— WORK REQUIRED —
Would you print all of the entries exactly, please, but without their pictures?

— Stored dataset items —

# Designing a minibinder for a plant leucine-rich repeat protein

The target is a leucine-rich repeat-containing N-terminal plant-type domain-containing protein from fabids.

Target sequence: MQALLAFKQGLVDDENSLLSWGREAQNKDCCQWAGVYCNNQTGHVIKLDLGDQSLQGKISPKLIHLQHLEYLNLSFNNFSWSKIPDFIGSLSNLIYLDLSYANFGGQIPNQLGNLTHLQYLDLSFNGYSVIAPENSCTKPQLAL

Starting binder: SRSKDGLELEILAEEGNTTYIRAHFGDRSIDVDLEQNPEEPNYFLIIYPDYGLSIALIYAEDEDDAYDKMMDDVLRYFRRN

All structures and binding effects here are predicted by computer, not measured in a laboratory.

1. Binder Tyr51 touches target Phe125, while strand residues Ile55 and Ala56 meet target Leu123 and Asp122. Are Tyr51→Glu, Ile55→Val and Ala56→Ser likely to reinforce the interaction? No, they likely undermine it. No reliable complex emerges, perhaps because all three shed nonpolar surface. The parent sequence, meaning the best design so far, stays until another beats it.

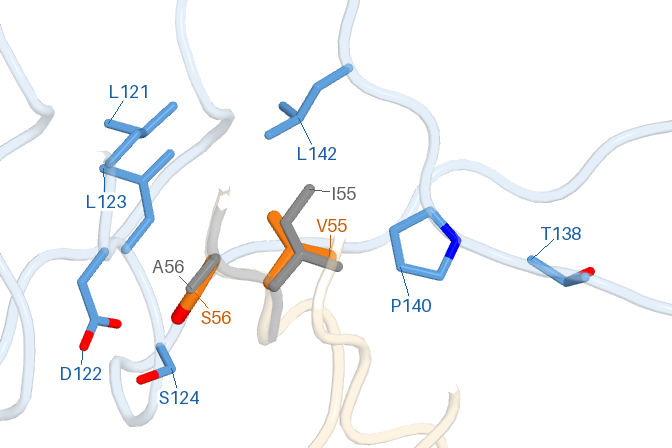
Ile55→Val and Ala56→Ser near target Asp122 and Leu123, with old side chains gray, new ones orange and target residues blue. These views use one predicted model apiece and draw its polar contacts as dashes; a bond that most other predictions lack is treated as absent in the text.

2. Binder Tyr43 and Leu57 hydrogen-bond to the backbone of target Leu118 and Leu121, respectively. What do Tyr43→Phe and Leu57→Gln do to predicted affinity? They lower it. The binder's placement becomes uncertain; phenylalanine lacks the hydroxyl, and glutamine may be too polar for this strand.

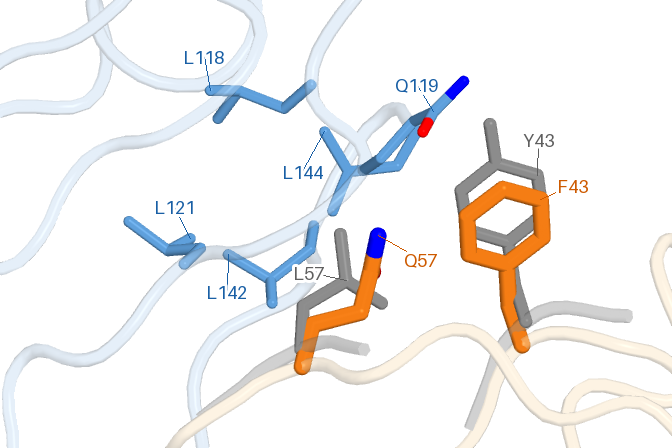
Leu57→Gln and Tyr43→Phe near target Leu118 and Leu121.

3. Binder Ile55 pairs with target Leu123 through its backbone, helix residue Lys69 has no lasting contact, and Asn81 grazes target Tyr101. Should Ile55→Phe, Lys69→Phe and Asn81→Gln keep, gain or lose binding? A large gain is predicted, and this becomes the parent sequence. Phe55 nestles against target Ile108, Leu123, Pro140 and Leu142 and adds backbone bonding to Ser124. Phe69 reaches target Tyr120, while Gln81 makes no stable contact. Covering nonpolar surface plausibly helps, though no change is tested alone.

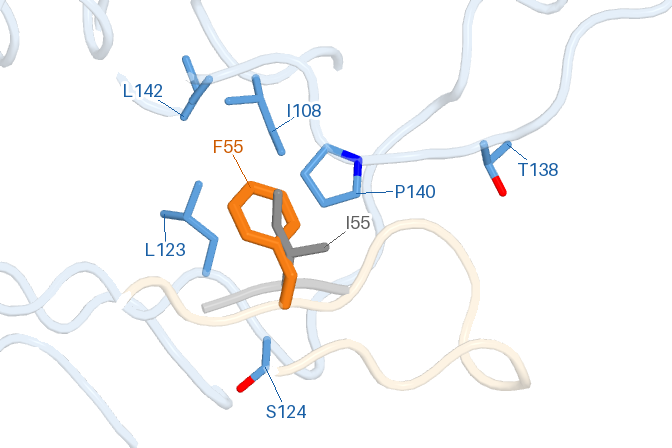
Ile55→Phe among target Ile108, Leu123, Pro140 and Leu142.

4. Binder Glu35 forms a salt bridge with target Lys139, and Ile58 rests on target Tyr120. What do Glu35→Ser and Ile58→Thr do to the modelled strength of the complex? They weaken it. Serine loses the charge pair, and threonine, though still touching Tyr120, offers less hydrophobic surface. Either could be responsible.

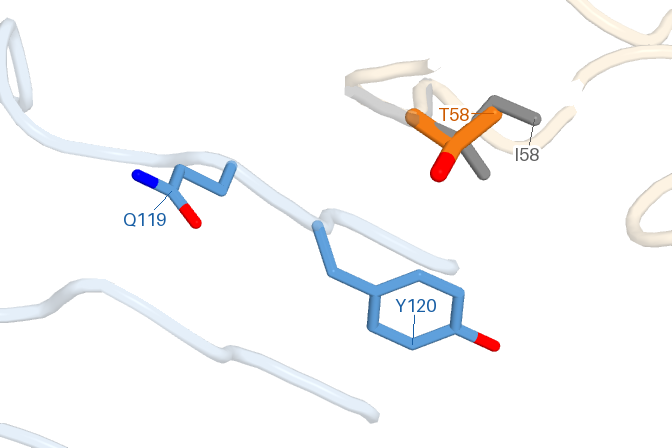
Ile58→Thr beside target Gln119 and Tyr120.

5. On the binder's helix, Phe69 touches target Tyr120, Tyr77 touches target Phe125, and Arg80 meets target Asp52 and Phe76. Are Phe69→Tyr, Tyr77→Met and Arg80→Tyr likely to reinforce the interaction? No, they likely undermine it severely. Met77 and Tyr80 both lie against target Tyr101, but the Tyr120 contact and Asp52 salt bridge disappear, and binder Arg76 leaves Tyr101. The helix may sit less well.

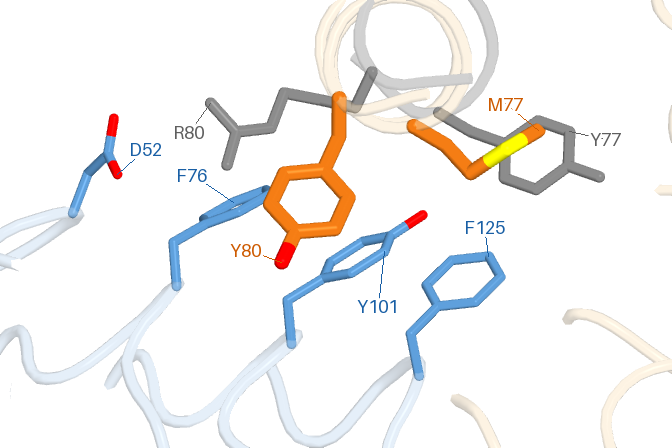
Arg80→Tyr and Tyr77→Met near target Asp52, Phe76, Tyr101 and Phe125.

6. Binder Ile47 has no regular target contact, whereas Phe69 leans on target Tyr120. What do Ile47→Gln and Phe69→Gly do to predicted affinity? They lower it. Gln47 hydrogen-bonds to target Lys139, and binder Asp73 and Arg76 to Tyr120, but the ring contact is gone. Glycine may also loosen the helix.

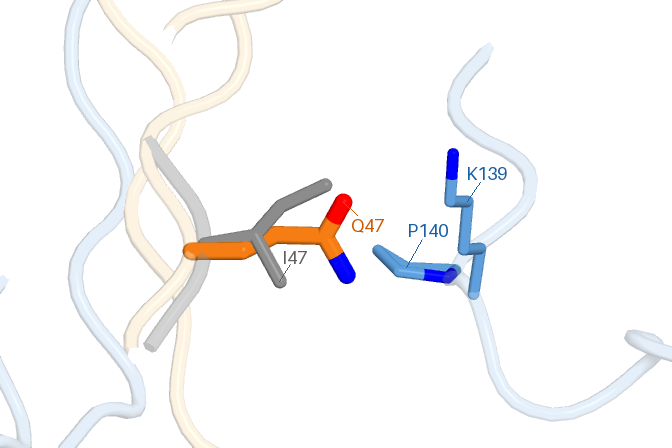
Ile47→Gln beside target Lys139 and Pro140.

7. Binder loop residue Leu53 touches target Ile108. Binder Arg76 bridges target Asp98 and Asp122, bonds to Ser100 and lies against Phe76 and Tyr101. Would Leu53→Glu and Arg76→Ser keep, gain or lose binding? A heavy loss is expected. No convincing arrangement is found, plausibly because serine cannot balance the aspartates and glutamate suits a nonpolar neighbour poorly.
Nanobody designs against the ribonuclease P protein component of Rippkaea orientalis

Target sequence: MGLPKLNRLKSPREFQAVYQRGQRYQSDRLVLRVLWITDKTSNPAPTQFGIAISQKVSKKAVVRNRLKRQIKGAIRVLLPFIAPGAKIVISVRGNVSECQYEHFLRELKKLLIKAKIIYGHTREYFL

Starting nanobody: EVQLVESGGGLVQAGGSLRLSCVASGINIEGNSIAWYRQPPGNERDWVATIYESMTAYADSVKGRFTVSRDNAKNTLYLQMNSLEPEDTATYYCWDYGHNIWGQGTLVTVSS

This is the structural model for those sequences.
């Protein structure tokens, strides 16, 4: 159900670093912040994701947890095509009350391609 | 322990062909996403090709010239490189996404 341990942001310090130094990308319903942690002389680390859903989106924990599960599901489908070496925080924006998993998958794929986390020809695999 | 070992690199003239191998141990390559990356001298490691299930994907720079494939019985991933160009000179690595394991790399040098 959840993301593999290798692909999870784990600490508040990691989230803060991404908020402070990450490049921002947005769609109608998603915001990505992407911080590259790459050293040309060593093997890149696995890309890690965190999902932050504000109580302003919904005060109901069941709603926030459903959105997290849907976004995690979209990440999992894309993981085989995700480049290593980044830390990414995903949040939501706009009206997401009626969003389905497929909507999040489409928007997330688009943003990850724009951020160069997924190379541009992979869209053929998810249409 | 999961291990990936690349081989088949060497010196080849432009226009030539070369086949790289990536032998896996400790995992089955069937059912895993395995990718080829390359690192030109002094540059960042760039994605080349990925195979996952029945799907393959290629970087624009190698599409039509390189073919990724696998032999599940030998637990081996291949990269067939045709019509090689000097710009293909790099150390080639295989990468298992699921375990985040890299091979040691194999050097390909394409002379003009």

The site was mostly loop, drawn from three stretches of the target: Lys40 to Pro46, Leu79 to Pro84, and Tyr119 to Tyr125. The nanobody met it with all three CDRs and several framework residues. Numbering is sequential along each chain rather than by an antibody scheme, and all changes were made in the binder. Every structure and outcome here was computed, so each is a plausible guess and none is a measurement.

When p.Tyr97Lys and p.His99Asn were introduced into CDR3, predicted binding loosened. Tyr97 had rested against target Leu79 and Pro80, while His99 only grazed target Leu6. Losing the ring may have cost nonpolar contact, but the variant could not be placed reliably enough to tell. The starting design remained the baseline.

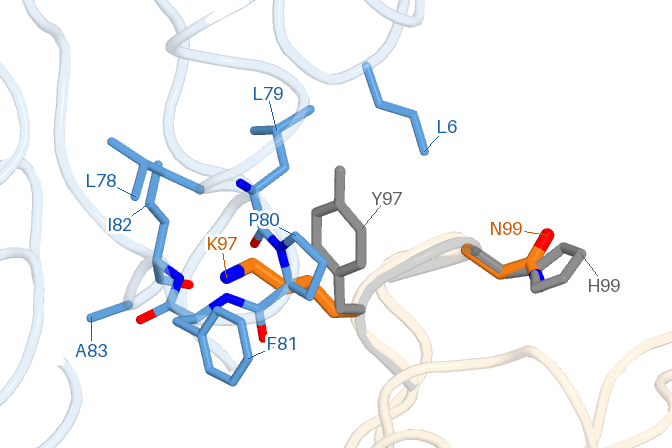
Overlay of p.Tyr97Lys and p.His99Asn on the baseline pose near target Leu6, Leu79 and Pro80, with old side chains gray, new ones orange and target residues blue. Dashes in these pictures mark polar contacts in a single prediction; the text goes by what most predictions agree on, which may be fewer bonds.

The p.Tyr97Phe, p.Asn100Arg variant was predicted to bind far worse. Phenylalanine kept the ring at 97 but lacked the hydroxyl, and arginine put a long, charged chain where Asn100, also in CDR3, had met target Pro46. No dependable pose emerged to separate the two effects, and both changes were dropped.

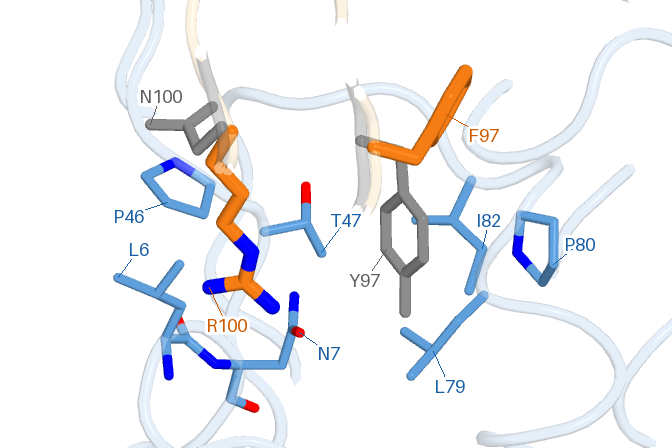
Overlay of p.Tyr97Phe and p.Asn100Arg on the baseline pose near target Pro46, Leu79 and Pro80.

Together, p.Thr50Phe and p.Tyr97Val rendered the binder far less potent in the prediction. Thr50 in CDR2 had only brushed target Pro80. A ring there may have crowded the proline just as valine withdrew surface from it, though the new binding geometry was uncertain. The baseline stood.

— TASK ANSWER —
# Designing a minibinder for a plant leucine-rich repeat protein

The target is a leucine-rich repeat-containing N-terminal plant-type domain-containing protein from fabids.

Target sequence: MQALLAFKQGLVDDENSLLSWGREAQNKDCCQWAGVYCNNQTGHVIKLDLGDQSLQGKISPKLIHLQHLEYLNLSFNNFSWSKIPDFIGSLSNLIYLDLSYANFGGQIPNQLGNLTHLQYLDLSFNGYSVIAPENSCTKPQLAL

Starting binder: SRSKDGLELEILAEEGNTTYIRAHFGDRSIDVDLEQNPEEPNYFLIIYPDYGLSIALIYAEDEDDAYDKMMDDVLRYFRRN

All structures and binding effects here are predicted by computer, not measured in a laboratory.

1. Binder Tyr51 touches target Phe125, while strand residues Ile55 and Ala56 meet target Leu123 and Asp122. Are Tyr51→Glu, Ile55→Val and Ala56→Ser likely to reinforce the interaction? No, they likely undermine it. No reliable complex emerges, perhaps because all three shed nonpolar surface. The parent sequence, meaning the best design so far, stays until another beats it.

Ile55→Val and Ala56→Ser near target Asp122 and Leu123, with old side chains gray, new ones orange and target residues blue. These views use one predicted model apiece and draw its polar contacts as dashes; a bond that most other predictions lack is treated as absent in the text.

2. Binder Tyr43 and Leu57 hydrogen-bond to the backbone of target Leu118 and Leu121, respectively. What do Tyr43→Phe and Leu57→Gln do to predicted affinity? They lower it. The binder's placement becomes uncertain; phenylalanine lacks the hydroxyl, and glutamine may be too polar for this strand.

Leu57→Gln and Tyr43→Phe near target Leu118 and Leu121.

3. Binder Ile55 pairs with target Leu123 through its backbone, helix residue Lys69 has no lasting contact, and Asn81 grazes target Tyr101. Should Ile55→Phe, Lys69→Phe and Asn81→Gln keep, gain or lose binding? A large gain is predicted, and this becomes the parent sequence. Phe55 nestles against target Ile108, Leu123, Pro140 and Leu142 and adds backbone bonding to Ser124. Phe69 reaches target Tyr120, while Gln81 makes no stable contact. Covering nonpolar surface plausibly helps, though no change is tested alone.

Ile55→Phe among target Ile108, Leu123, Pro140 and Leu142.

4. Binder Glu35 forms a salt bridge with target Lys139, and Ile58 rests on target Tyr120. What do Glu35→Ser and Ile58→Thr do to the modelled strength of the complex? They weaken it. Serine loses the charge pair, and threonine, though still touching Tyr120, offers less hydrophobic surface. Either could be responsible.

Ile58→Thr beside target Gln119 and Tyr120.

5. On the binder's helix, Phe69 touches target Tyr120, Tyr77 touches target Phe125, and Arg80 meets target Asp52 and Phe76. Are Phe69→Tyr, Tyr77→Met and Arg80→Tyr likely to reinforce the interaction? No, they likely undermine it severely. Met77 and Tyr80 both lie against target Tyr101, but the Tyr120 contact and Asp52 salt bridge disappear, and binder Arg76 leaves Tyr101. The helix may sit less well.

Arg80→Tyr and Tyr77→Met near target Asp52, Phe76, Tyr101 and Phe125.

6. Binder Ile47 has no regular target contact, whereas Phe69 leans on target Tyr120. What do Ile47→Gln and Phe69→Gly do to predicted affinity? They lower it. Gln47 hydrogen-bonds to target Lys139, and binder Asp73 and Arg76 to Tyr120, but the ring contact is gone. Glycine may also loosen the helix.

Ile47→Gln beside target Lys139 and Pro140.

7. Binder loop residue Leu53 touches target Ile108. Binder Arg76 bridges target Asp98 and Asp122, bonds to Ser100 and lies against Phe76 and Tyr101. Would Leu53→Glu and Arg76→Ser keep, gain or lose binding? A heavy loss is expected. No convincing arrangement is found, plausibly because serine cannot balance the aspartates and glutamate suits a nonpolar neighbour poorly.
Nanobody designs against the ribonuclease P protein component of Rippkaea orientalis

Target sequence: MGLPKLNRLKSPREFQAVYQRGQRYQSDRLVLRVLWITDKTSNPAPTQFGIAISQKVSKKAVVRNRLKRQIKGAIRVLLPFIAPGAKIVISVRGNVSECQYEHFLRELKKLLIKAKIIYGHTREYFL

Starting nanobody: EVQLVESGGGLVQAGGSLRLSCVASGINIEGNSIAWYRQPPGNERDWVATIYESMTAYADSVKGRFTVSRDNAKNTLYLQMNSLEPEDTATYYCWDYGHNIWGQGTLVTVSS

This is the structural model for those sequences.
């Protein structure tokens, strides 16, 4: 159900670093912040994701947890095509009350391609 | 322990062909996403090709010239490189996404 341990942001310090130094990308319903942690002389680390859903989106924990599960599901489908070496925080924006998993998958794929986390020809695999 | 070992690199003239191998141990390559990356001298490691299930994907720079494939019985991933160009000179690595394991790399040098 959840993301593999290798692909999870784990600490508040990691989230803060991404908020402070990450490049921002947005769609109608998603915001990505992407911080590259790459050293040309060593093997890149696995890309890690965190999902932050504000109580302003919904005060109901069941709603926030459903959105997290849907976004995690979209990440999992894309993981085989995700480049290593980044830390990414995903949040939501706009009206997401009626969003389905497929909507999040489409928007997330688009943003990850724009951020160069997924190379541009992979869209053929998810249409 | 999961291990990936690349081989088949060497010196080849432009226009030539070369086949790289990536032998896996400790995992089955069937059912895993395995990718080829390359690192030109002094540059960042760039994605080349990925195979996952029945799907393959290629970087624009190698599409039509390189073919990724696998032999599940030998637990081996291949990269067939045709019509090689000097710009293909790099150390080639295989990468298992699921375990985040890299091979040691194999050097390909394409002379003009």

The site was mostly loop, drawn from three stretches of the target: Lys40 to Pro46, Leu79 to Pro84, and Tyr119 to Tyr125. The nanobody met it with all three CDRs and several framework residues. Numbering is sequential along each chain rather than by an antibody scheme, and all changes were made in the binder. Every structure and outcome here was computed, so each is a plausible guess and none is a measurement.

When p.Tyr97Lys and p.His99Asn were introduced into CDR3, predicted binding loosened. Tyr97 had rested against target Leu79 and Pro80, while His99 only grazed target Leu6. Losing the ring may have cost nonpolar contact, but the variant could not be placed reliably enough to tell. The starting design remained the baseline.

Overlay of p.Tyr97Lys and p.His99Asn on the baseline pose near target Leu6, Leu79 and Pro80, with old side chains gray, new ones orange and target residues blue. Dashes in these pictures mark polar contacts in a single prediction; the text goes by what most predictions agree on, which may be fewer bonds.

The p.Tyr97Phe, p.Asn100Arg variant was predicted to bind far worse. Phenylalanine kept the ring at 97 but lacked the hydroxyl, and arginine put a long, charged chain where Asn100, also in CDR3, had met target Pro46. No dependable pose emerged to separate the two effects, and both changes were dropped.

Overlay of p.Tyr97Phe and p.Asn100Arg on the baseline pose near target Pro46, Leu79 and Pro80.

Together, p.Thr50Phe and p.Tyr97Val rendered the binder far less potent in the prediction. Thr50 in CDR2 had only brushed target Pro80. A ring there may have crowded the proline just as valine withdrew surface from it, though the new binding geometry was uncertain. The baseline stood.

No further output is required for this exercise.